== WHAT THE EXERCISE ASKS ==
Reading the listing below, count the lines that contain the word "residue" and give that count alone.

== RECORDS FOR PROCESSING ==
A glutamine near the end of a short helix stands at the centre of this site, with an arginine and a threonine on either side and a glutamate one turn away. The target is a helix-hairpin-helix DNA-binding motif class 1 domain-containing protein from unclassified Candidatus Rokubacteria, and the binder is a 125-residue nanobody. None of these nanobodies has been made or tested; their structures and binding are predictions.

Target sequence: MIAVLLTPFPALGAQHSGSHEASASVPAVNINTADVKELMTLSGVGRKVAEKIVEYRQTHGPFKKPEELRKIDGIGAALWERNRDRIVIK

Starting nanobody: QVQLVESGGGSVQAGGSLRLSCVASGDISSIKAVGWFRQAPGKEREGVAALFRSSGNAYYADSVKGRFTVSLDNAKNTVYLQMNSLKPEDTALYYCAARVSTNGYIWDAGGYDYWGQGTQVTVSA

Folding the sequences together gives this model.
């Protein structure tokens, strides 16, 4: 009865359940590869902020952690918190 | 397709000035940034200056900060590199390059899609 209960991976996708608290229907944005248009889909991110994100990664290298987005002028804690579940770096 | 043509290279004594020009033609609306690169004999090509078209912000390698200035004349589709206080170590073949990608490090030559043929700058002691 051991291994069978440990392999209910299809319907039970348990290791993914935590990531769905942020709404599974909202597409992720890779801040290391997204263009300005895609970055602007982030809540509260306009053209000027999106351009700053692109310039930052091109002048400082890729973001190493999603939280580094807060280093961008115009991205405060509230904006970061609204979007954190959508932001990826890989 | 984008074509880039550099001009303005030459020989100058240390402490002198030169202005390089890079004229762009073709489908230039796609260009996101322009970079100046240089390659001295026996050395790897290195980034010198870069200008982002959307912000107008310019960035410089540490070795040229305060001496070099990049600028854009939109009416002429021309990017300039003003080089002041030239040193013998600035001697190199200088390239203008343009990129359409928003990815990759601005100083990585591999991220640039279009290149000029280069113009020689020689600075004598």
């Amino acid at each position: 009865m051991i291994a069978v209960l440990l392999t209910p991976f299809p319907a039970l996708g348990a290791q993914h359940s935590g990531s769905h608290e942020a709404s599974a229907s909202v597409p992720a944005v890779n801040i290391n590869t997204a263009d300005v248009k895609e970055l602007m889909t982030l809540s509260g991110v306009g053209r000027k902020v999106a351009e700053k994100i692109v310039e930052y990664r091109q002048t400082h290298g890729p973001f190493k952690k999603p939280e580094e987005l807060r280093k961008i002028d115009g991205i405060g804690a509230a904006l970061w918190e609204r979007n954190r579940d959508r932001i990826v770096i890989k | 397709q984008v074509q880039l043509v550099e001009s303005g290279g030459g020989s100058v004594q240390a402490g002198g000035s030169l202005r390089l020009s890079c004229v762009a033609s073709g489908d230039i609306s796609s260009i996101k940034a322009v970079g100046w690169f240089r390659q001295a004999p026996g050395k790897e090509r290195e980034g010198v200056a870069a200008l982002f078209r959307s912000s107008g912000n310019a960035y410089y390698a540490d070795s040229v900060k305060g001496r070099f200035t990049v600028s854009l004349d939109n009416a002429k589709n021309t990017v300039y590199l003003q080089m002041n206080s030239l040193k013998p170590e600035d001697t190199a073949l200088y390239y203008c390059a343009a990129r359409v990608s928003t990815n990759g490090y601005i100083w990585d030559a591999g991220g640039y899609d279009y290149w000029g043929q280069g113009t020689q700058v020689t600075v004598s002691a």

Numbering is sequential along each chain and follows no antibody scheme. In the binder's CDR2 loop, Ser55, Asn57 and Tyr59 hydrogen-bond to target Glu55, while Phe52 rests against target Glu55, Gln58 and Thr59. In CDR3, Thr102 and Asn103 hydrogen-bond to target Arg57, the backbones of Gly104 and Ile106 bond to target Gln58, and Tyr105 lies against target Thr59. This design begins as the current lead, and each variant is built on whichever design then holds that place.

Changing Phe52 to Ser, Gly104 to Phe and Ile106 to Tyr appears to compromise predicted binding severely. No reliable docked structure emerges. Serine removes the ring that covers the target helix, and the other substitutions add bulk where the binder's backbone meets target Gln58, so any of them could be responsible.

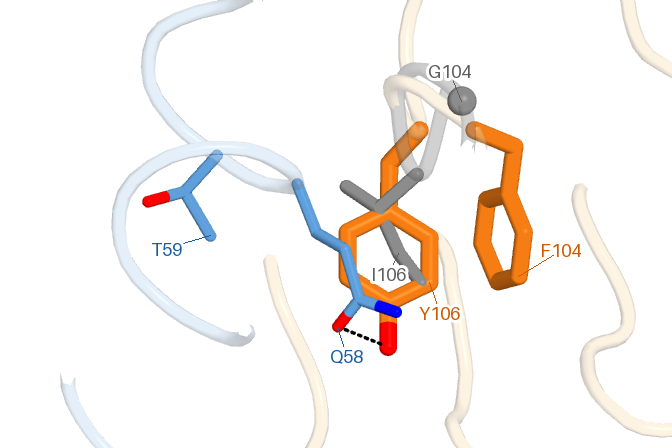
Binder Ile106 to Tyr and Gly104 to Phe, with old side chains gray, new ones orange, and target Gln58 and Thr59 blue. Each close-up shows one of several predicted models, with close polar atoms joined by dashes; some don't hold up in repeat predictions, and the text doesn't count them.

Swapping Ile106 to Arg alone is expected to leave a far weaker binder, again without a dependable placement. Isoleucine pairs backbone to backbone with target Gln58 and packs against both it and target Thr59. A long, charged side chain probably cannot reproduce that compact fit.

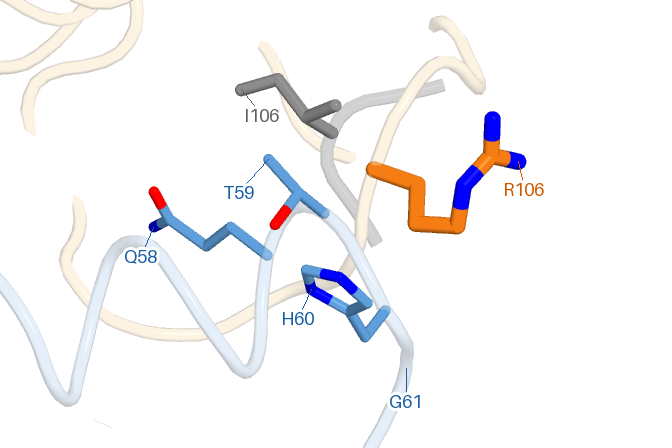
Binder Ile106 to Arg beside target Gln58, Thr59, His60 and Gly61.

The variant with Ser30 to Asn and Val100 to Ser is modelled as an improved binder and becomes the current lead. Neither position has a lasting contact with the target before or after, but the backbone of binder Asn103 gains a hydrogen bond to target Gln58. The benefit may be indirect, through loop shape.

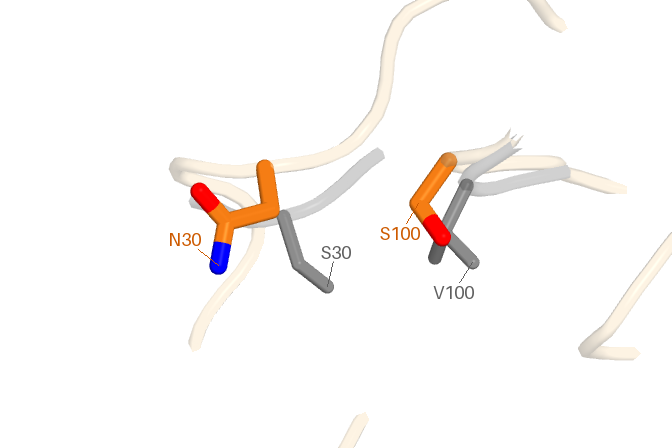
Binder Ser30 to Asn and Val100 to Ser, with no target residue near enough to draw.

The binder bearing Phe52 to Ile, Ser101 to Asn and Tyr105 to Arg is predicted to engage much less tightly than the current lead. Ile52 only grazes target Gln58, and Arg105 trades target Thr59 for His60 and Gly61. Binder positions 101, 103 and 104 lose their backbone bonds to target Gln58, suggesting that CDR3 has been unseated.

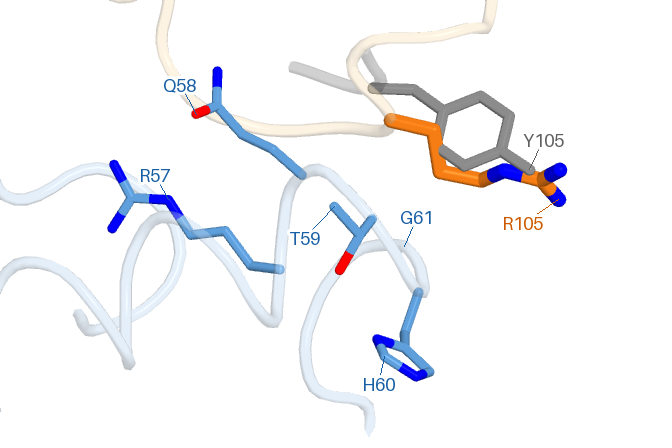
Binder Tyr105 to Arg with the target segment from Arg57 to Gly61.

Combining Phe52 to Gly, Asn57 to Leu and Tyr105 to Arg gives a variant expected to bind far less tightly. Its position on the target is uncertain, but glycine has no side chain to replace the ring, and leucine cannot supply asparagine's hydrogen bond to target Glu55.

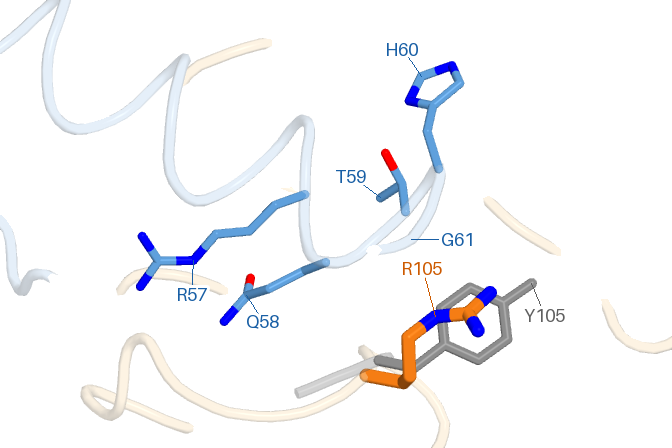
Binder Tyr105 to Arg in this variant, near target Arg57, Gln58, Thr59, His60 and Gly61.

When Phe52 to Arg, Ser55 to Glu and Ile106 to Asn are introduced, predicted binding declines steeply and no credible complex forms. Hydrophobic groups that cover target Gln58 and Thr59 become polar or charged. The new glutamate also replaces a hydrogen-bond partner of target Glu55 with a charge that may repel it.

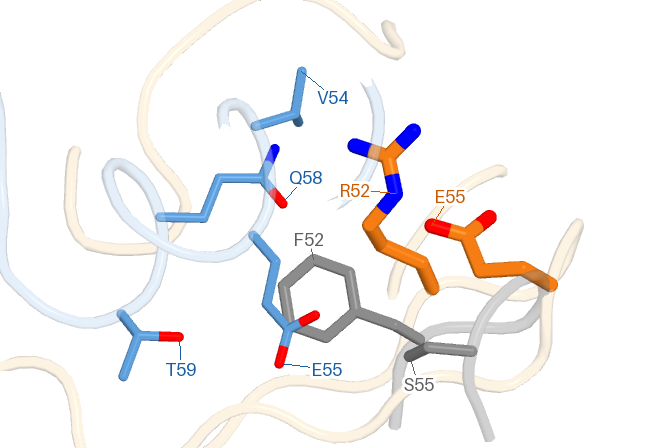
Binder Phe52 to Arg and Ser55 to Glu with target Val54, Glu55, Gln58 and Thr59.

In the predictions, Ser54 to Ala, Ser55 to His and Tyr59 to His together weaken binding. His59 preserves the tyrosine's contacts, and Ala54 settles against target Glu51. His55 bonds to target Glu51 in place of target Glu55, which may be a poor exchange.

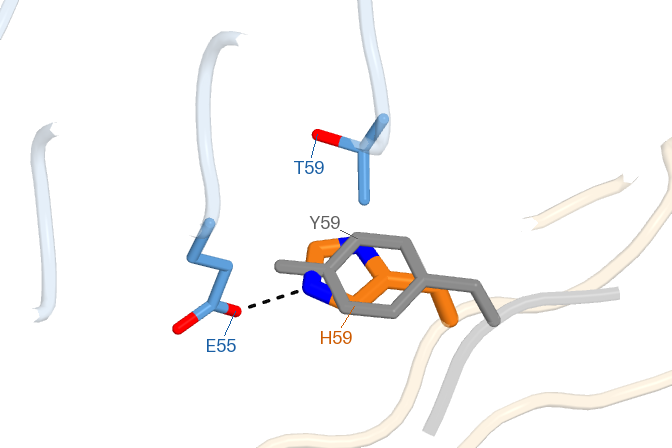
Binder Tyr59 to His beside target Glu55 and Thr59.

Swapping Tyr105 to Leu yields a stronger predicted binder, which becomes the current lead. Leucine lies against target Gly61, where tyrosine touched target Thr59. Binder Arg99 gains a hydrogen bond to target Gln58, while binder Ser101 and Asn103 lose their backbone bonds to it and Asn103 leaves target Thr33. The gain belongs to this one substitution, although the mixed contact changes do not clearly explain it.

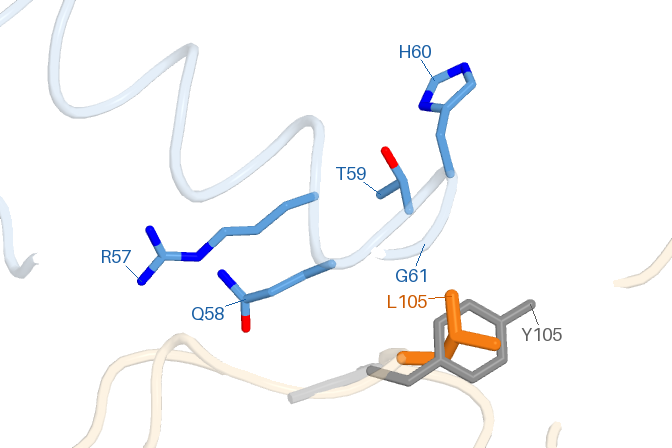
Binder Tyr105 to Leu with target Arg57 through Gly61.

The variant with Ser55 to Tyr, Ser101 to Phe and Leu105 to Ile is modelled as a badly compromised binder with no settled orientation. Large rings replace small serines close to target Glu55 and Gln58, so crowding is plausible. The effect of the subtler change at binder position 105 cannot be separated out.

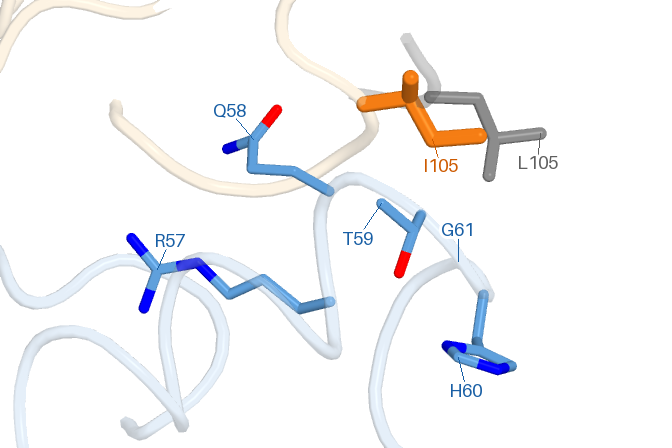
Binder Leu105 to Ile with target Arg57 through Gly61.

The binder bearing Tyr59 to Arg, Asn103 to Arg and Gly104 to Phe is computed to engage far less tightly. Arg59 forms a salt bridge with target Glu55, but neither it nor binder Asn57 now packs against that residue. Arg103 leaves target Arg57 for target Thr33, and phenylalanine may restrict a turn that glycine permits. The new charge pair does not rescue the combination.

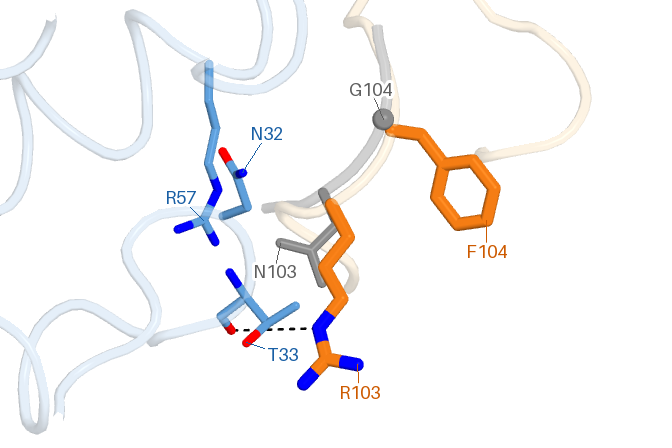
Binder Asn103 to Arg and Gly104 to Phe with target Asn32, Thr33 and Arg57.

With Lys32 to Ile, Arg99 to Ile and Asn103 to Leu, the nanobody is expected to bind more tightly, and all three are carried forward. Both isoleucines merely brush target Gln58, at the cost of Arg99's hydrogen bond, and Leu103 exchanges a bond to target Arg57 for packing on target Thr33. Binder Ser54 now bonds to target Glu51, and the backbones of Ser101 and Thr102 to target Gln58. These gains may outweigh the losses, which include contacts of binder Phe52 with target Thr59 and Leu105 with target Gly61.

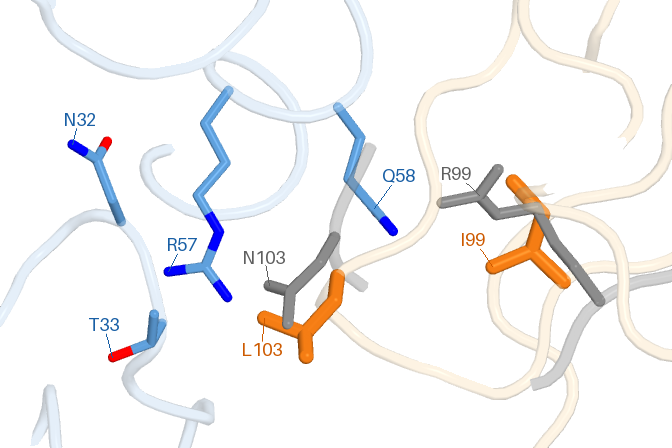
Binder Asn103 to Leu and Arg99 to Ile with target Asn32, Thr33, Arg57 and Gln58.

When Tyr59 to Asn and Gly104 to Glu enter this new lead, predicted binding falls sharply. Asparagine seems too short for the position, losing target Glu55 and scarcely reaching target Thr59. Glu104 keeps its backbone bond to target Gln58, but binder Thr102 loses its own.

== EXERCISE ANSWER ==
3